It’s been nearly 26 years since Spike Lee shot his first feature for $175,000 and joined contemporaries Jim Jarmusch and Steven Soderbergh to usher in a new wave of American independent cinema, but the film’s playful, fresh energy and its cultural relevance have not diminished even a tad. Released when Brooklyn still played second fiddle to Manhattan in the eyes of most of the world outside New York, Lee’s film was one of the first cultural entertainment objects that portrayed Brooklyn as a colorful (even if the film is largely black and white), imaginative, and cool habitat—one which possessed a low-key, but vital sense of artistic community that rivaled its more well-advertised neighbor up north.
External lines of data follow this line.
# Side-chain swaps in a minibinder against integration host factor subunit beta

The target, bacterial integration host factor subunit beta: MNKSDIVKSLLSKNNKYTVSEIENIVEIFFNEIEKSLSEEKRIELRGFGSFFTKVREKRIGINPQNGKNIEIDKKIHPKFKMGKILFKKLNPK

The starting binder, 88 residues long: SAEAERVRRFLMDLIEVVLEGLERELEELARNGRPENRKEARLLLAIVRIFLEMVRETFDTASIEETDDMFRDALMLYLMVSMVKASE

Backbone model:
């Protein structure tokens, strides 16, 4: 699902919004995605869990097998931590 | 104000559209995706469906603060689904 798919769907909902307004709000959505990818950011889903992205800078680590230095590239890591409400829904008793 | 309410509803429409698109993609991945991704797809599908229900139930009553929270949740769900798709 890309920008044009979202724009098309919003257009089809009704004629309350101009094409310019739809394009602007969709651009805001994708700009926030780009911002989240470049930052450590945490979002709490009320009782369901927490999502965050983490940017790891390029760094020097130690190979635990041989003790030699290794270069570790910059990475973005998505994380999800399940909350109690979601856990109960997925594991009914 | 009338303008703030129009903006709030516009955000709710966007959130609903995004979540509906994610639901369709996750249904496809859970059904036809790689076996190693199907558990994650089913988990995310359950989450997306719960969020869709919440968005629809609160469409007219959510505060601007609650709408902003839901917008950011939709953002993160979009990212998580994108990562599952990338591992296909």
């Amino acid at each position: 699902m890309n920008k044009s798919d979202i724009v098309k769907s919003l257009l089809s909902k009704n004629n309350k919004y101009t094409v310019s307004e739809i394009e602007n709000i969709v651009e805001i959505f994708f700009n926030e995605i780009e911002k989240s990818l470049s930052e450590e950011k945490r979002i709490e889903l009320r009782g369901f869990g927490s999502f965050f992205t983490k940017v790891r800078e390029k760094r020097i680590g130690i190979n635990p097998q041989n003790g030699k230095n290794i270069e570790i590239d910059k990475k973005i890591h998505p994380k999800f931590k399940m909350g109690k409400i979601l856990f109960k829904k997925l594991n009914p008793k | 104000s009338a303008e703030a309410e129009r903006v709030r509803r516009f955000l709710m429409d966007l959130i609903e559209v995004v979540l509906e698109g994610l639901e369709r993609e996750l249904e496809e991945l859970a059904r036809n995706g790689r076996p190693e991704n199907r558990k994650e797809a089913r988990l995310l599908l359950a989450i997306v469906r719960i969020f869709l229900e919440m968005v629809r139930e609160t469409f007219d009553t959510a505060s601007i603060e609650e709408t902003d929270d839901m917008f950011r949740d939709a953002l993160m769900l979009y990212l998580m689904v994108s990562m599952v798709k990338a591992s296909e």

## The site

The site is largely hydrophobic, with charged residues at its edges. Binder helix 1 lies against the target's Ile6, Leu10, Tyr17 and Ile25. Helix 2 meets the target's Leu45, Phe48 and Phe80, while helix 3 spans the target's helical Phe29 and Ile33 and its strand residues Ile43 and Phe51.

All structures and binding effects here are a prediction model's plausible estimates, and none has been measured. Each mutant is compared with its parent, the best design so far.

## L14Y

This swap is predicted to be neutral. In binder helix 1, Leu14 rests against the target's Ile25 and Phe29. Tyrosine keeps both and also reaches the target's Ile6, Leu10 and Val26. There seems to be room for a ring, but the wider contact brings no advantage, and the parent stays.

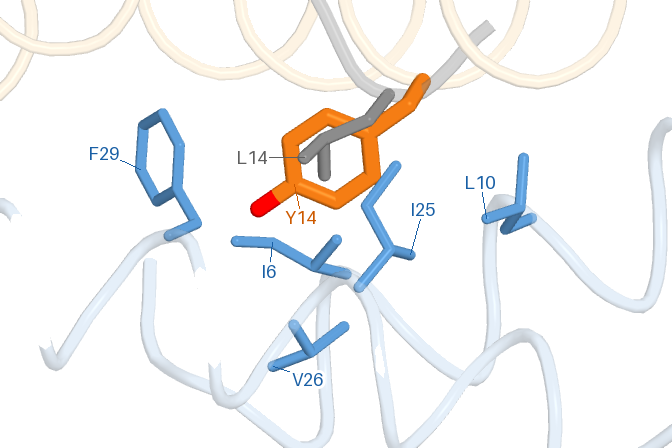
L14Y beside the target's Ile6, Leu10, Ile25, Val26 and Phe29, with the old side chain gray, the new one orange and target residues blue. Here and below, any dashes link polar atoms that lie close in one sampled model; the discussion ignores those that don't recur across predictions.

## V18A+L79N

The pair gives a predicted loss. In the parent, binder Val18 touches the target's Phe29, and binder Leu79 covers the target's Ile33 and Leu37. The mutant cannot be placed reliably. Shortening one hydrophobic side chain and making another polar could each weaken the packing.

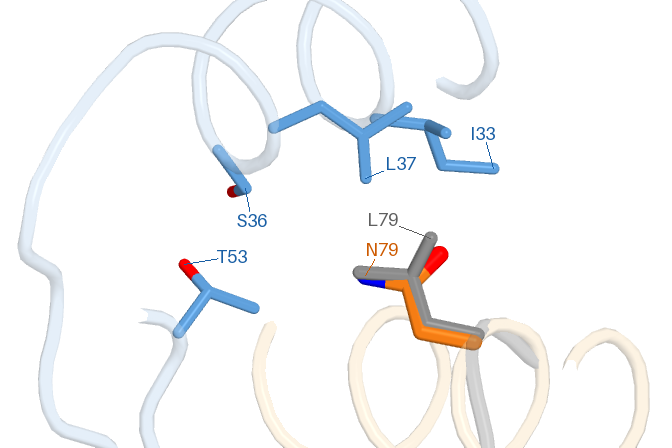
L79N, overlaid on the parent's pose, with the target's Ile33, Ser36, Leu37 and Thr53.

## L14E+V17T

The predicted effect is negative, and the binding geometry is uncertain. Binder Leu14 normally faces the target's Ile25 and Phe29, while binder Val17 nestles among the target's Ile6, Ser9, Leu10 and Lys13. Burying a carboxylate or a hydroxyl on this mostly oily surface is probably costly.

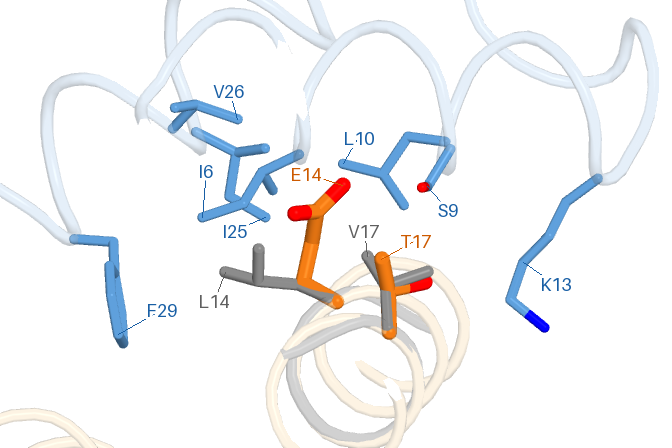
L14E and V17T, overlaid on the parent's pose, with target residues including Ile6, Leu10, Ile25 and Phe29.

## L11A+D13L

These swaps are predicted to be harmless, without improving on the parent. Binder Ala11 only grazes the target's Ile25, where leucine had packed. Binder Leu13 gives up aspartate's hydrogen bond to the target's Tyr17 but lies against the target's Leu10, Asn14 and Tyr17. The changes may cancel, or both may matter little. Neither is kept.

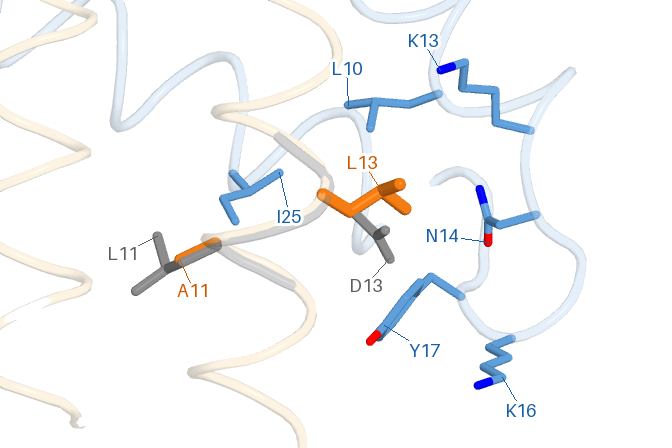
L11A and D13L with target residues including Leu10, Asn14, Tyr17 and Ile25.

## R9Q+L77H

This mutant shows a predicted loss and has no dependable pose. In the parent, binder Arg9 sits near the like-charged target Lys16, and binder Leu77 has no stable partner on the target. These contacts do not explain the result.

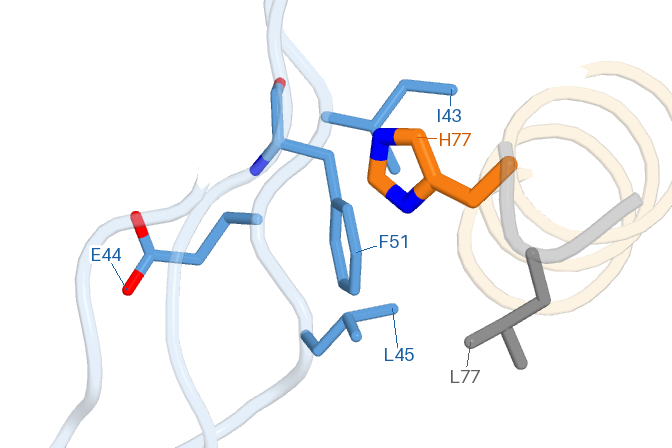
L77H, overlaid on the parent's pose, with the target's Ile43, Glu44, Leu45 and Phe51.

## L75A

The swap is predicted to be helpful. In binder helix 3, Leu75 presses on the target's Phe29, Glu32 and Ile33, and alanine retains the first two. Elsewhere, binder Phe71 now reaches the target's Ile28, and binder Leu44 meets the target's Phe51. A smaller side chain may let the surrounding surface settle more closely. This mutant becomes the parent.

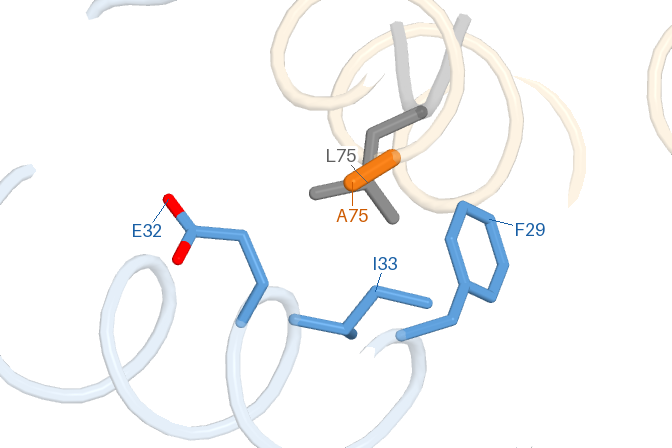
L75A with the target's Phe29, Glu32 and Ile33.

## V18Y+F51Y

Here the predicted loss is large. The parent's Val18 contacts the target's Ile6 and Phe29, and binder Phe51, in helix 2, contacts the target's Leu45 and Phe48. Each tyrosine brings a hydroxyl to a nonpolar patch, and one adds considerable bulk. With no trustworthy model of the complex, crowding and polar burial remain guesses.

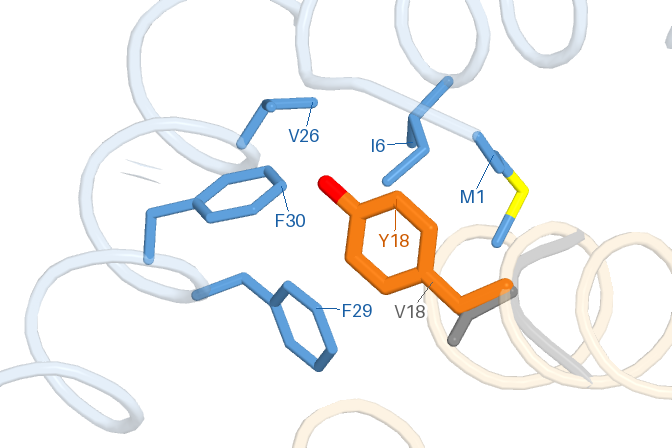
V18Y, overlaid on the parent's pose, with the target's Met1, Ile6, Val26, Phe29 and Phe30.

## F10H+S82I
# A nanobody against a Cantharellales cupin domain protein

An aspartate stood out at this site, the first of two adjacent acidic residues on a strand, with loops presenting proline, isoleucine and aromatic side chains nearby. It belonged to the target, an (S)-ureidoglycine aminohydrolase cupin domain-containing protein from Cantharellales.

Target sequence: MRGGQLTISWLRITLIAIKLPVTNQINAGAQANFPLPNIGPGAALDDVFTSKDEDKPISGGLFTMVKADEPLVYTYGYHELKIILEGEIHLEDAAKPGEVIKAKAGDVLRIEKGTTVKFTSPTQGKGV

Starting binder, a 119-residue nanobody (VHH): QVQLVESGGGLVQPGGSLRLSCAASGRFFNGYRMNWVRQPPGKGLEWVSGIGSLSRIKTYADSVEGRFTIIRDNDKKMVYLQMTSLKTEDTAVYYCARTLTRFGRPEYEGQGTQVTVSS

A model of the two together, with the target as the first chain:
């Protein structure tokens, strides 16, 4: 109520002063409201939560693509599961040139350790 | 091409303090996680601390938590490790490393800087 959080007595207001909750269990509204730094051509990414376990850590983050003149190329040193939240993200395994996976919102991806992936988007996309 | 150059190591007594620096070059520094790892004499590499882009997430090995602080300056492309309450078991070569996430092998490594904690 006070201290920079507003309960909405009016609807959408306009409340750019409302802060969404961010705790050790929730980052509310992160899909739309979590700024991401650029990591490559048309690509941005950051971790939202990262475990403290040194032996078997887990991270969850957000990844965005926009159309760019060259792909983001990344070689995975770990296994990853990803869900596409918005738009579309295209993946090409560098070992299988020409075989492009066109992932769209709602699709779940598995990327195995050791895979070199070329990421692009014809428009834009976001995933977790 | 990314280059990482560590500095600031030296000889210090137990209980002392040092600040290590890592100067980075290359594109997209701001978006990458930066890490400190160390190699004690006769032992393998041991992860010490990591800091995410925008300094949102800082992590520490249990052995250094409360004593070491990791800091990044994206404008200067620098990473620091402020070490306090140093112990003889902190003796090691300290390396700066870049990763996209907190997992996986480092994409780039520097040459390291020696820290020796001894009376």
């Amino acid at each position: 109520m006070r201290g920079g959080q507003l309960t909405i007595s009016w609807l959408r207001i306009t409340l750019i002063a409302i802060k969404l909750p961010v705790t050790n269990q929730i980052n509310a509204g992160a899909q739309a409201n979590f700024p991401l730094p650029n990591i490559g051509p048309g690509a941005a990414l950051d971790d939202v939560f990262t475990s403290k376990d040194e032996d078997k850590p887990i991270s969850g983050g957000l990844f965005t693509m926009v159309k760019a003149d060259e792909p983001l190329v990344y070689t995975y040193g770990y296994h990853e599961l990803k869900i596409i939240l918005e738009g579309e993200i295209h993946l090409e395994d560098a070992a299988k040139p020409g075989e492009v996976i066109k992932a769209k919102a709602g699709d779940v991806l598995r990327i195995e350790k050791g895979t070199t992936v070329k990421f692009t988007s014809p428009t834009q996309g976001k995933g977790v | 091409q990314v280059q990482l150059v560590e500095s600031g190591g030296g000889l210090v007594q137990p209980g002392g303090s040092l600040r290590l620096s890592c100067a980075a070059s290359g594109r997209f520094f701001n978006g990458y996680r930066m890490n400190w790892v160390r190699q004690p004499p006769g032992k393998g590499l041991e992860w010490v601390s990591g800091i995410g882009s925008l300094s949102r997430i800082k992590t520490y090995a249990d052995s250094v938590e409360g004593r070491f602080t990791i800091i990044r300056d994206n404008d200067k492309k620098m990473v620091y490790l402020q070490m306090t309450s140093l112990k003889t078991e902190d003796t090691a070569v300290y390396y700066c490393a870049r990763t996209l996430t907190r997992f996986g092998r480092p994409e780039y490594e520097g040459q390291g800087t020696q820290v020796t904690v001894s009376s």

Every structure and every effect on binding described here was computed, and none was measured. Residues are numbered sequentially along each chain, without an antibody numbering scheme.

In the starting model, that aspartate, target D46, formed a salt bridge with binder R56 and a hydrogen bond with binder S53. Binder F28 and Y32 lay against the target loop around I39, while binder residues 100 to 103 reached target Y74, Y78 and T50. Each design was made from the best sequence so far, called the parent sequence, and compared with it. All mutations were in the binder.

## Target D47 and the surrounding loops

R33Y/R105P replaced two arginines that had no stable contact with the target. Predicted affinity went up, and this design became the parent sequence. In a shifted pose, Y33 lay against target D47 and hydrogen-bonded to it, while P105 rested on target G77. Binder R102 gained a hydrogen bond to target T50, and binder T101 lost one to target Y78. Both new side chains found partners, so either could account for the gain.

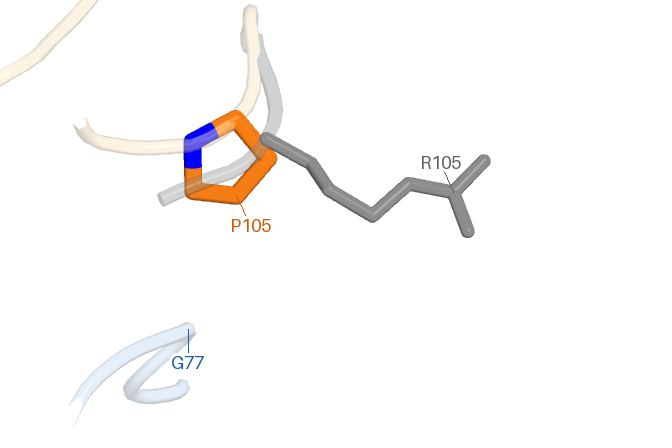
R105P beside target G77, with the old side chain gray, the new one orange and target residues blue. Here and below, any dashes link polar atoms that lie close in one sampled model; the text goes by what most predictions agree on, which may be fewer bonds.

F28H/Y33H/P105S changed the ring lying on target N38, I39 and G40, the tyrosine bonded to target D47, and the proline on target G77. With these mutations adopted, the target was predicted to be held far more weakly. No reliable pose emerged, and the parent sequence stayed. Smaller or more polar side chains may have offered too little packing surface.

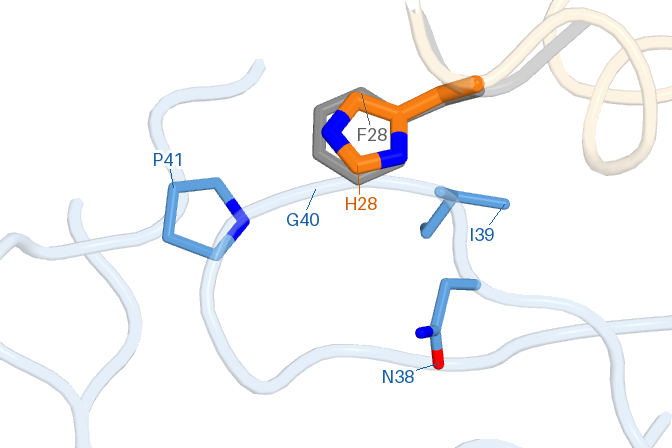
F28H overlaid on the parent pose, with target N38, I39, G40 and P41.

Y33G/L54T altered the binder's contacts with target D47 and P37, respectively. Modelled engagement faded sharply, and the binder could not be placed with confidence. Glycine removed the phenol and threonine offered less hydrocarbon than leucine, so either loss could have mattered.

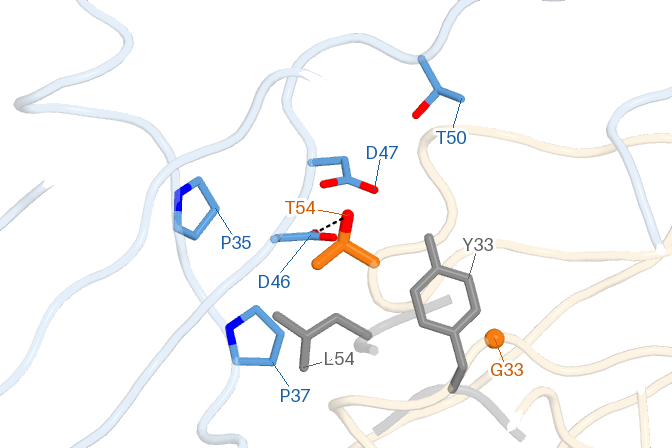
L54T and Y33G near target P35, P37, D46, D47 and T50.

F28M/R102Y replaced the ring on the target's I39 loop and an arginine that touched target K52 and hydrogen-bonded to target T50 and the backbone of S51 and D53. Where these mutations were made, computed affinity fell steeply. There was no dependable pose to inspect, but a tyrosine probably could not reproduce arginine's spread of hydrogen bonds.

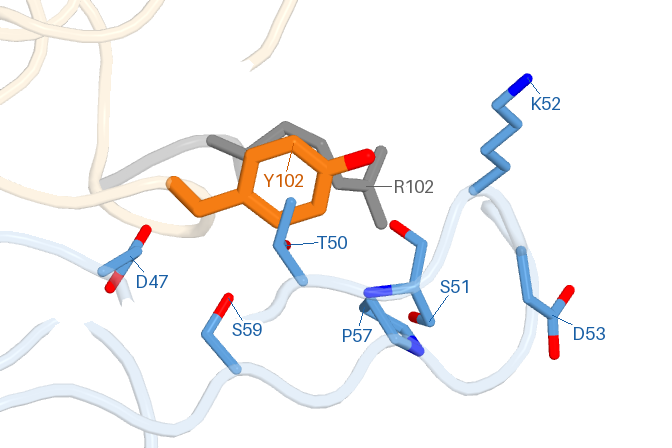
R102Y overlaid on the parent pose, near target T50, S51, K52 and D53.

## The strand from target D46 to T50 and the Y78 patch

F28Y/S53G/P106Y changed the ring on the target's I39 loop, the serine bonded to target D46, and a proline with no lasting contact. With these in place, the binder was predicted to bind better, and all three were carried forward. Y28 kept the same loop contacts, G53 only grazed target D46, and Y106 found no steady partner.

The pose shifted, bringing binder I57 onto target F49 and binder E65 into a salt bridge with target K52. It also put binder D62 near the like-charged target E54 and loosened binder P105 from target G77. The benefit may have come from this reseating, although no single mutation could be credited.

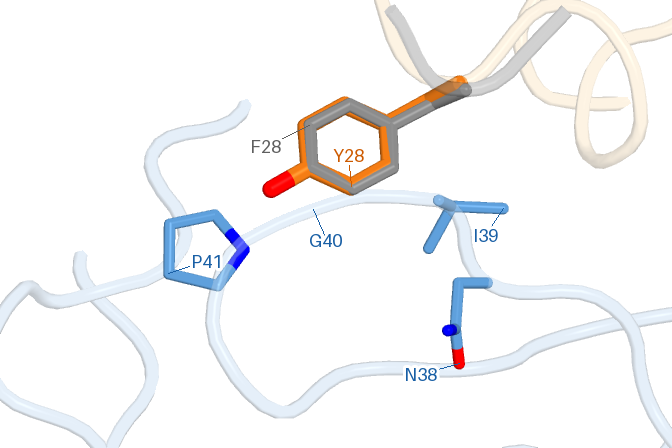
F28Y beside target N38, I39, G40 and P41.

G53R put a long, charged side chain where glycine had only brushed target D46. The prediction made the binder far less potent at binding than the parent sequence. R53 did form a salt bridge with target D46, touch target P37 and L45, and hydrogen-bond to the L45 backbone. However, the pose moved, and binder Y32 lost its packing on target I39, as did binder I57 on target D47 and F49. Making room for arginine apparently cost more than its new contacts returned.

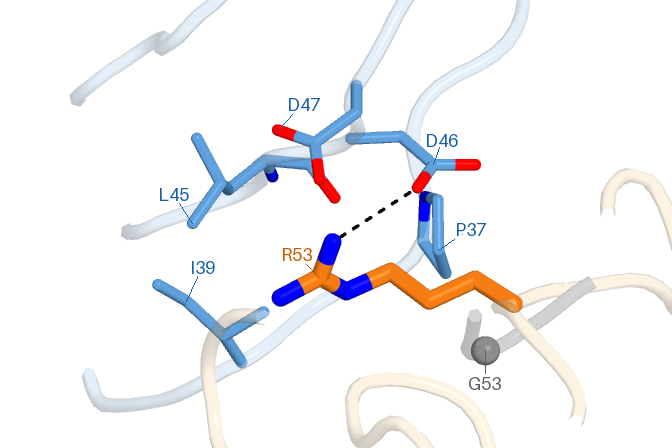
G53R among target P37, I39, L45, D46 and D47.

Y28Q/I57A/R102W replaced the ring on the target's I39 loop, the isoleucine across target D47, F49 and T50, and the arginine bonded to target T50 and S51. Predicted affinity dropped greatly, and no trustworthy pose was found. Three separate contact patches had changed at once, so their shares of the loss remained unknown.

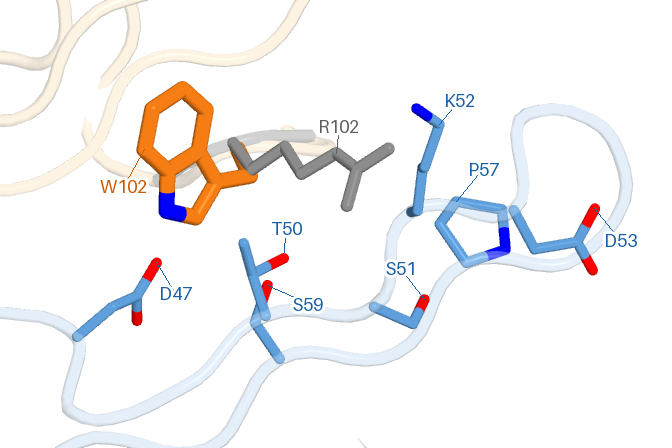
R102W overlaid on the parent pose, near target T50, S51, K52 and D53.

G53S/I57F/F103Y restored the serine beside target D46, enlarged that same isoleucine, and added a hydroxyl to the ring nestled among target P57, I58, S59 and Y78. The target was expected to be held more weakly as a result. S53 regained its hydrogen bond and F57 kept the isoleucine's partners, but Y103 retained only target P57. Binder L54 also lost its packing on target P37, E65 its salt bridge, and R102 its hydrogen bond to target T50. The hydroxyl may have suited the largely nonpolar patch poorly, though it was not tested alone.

There was more to Brooklyn than crime, car chases, and Coney Island.
It’s fascinating that its release coincided with the infancy of BAM’s Next Wave Festival (launched in 1983) and these were two of the horns that trumpeted to the world that Brooklyn had arrived. Indeed, “Their Muse is Malcolm X,” the seminal New York Times article on Fort Greene’s emergence as a center of black creativity, posits that the rush of media attention on the neighborhood that resulted from Lee’s film fostered a population surge of artists and creative thinkers that was a harbinger of the Brooklyn we know today.
Lee’s love letter to Fort Greene, where his film production company 40 Acres and a Mule still sits only a stone’s throw from BAM, features a handful of well-known Brooklyn locations as well as many Fort Greene shots that capture the flavor of the neighborhood.